The statistic is denoted as $Stat_{indices}$ in [KMF21], and is computed as a maximum confidence interval of sensitivity indices among all model inputs.
- get_data_from_robustness_dicts(robustness_dicts)
Extract sensitivity methods, iterations, bootstrap data and mean sensitivity results.
- get_one_clustered_ranking(array, num_ranks, breaks=None)
Compute clustered ranking of
arraygiven number of ranks (clusters) and, optionally, clusters themselves.
- get_rankings_convergence_to_last(sa_mean_results, num_ranks=10)
Get convergence of ranking statistic $Stat_{ranking}$ with respect to ranking on the last convergence step.
- get_stat_medians(bootstrap_data)
Get medians of statistics / metrics within sensitivity methods, such as $r^2$ in regression.
- make_dirs()
Create subdirectories where intermediate results will be stored.
Validation of GSA results
- class gsa_framework.convergence_robustness_validation.validation.Validation(model, write_dir, iterations=500, seed=None, default_x_rescaled=None, model_output_name='Model output')
Class to validate sensitivity analysis results with histograms and correlation plots.
References
- Paper:
Kim, Mutel, and Froemelt [KMF21]
- generate_X_rescaled_all_inputs_vary()
Rescale unitcube samples when all model inputs vary.
- generate_Y_all_inputs_vary()
Run model when all inputs vary.
- get_influential_Y_from_gsa(gsa_indices, num_influential, tag=None)

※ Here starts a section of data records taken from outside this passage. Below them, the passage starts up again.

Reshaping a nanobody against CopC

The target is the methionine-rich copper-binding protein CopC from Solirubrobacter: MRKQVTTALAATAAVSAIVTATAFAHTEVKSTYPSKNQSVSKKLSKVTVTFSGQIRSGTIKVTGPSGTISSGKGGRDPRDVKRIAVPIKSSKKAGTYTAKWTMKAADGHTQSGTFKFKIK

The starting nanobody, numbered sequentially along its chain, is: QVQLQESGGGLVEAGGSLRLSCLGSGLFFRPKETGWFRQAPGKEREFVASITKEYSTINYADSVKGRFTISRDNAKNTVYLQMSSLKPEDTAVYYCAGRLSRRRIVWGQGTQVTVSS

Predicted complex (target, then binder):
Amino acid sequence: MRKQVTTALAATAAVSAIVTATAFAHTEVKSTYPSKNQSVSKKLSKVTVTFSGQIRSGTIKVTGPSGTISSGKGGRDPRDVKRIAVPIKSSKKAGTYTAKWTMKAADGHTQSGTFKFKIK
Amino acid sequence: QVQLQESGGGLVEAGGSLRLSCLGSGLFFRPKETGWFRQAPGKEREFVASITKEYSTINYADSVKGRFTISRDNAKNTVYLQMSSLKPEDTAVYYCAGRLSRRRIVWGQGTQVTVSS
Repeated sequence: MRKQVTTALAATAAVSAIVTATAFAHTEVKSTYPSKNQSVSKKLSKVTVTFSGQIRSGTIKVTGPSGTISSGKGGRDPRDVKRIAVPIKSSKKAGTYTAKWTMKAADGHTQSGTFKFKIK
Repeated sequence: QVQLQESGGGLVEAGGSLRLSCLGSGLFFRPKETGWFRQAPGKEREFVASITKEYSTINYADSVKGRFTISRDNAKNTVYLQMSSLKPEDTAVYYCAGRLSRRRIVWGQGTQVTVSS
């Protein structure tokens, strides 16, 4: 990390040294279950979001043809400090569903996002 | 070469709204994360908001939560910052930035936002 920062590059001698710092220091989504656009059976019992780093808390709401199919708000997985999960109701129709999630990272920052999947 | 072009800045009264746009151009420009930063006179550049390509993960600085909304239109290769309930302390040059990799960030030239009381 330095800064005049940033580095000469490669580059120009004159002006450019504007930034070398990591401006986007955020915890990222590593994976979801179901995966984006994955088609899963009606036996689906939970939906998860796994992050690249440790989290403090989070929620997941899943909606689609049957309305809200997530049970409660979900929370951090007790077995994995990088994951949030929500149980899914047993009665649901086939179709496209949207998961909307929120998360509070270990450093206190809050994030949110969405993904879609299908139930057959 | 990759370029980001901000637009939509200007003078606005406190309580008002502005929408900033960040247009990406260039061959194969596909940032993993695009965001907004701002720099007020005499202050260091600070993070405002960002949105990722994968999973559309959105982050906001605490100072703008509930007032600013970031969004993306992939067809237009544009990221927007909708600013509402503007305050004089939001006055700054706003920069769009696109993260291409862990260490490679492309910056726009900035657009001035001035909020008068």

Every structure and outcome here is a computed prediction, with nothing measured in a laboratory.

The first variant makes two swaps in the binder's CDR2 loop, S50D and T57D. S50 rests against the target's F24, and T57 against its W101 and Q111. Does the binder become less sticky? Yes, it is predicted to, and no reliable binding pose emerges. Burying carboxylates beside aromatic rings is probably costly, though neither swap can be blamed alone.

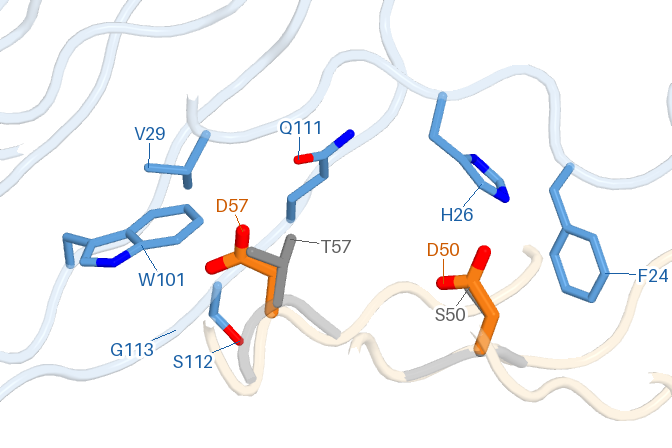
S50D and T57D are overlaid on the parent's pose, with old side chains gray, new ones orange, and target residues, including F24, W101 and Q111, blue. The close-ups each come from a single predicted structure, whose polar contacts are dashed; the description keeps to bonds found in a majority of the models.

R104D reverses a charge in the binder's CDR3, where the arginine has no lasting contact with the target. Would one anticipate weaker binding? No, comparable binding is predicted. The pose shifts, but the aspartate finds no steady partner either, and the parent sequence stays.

Run model when only influential inputs vary based on sensitivity indices values.
- Parameters
gsa_indices (array) – Array with sensitivity indices values for all model inputs.
num_influential (int) – Number of first most influential inputs to vary.
tag (str) – Tag to save results.
- Returns
influential_Y – Model outputs when only influential inputs vary.
- Return type
array
- get_influential_Y_from_parameter_choice(influential_inputs, tag=None)
Run model when only influential inputs vary based on chosen influential inputs.
- make_dirs()
Create subdirectories where intermediate results will be stored.